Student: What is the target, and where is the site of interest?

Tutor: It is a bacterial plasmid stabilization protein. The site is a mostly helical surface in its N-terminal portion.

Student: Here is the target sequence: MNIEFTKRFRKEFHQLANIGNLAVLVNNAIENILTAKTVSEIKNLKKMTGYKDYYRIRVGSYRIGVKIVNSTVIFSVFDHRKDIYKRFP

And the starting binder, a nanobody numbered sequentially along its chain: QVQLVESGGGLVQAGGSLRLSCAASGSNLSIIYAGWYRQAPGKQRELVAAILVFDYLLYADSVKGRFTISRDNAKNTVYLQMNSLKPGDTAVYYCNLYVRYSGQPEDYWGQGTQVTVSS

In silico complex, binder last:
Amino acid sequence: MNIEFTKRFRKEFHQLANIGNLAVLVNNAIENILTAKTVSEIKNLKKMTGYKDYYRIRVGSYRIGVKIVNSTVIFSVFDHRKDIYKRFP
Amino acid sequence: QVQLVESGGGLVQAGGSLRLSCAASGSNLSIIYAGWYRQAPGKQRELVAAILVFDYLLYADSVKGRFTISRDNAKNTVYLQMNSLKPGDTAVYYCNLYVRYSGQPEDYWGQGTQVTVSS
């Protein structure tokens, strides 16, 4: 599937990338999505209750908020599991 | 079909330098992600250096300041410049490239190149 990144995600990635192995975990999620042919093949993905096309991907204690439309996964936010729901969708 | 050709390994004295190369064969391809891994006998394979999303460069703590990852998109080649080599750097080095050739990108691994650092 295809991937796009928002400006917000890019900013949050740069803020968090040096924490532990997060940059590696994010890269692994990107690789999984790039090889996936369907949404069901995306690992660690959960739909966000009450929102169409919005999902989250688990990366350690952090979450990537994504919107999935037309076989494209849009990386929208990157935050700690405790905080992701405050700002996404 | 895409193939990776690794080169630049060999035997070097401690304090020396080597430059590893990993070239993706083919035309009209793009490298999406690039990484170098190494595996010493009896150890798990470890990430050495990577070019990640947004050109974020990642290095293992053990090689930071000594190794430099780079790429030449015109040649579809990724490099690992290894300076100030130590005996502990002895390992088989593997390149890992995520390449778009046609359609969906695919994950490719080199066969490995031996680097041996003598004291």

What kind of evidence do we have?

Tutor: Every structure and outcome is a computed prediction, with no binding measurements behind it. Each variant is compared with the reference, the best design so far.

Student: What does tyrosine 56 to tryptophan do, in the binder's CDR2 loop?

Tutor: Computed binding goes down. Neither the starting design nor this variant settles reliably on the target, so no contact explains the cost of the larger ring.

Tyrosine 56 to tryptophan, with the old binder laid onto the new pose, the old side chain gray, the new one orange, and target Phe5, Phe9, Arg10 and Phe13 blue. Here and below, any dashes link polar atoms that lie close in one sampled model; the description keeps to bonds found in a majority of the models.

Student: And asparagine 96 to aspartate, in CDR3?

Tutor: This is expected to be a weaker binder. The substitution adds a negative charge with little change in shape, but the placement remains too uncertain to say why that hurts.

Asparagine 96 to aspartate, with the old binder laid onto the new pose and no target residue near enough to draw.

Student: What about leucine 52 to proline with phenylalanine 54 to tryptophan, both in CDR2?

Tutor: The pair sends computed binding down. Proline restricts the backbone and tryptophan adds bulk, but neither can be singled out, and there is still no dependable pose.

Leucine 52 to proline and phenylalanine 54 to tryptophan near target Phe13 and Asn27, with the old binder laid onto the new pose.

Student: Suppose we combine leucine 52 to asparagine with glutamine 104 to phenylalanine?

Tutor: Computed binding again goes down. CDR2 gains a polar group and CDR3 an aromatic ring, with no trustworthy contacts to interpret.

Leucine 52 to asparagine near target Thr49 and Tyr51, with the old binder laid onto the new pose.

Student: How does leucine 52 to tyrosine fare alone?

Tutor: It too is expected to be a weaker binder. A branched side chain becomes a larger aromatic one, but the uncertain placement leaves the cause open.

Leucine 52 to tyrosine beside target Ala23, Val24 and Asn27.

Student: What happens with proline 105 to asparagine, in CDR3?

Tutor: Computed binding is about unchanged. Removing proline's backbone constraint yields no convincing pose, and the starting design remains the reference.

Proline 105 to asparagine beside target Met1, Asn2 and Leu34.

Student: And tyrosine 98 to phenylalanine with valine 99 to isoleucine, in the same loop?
◆ ◆ ◆
» **Exercise instructions**:
Your answer should be only the number of lines, in the entries above, that include "adds".

» **Solution below**:
2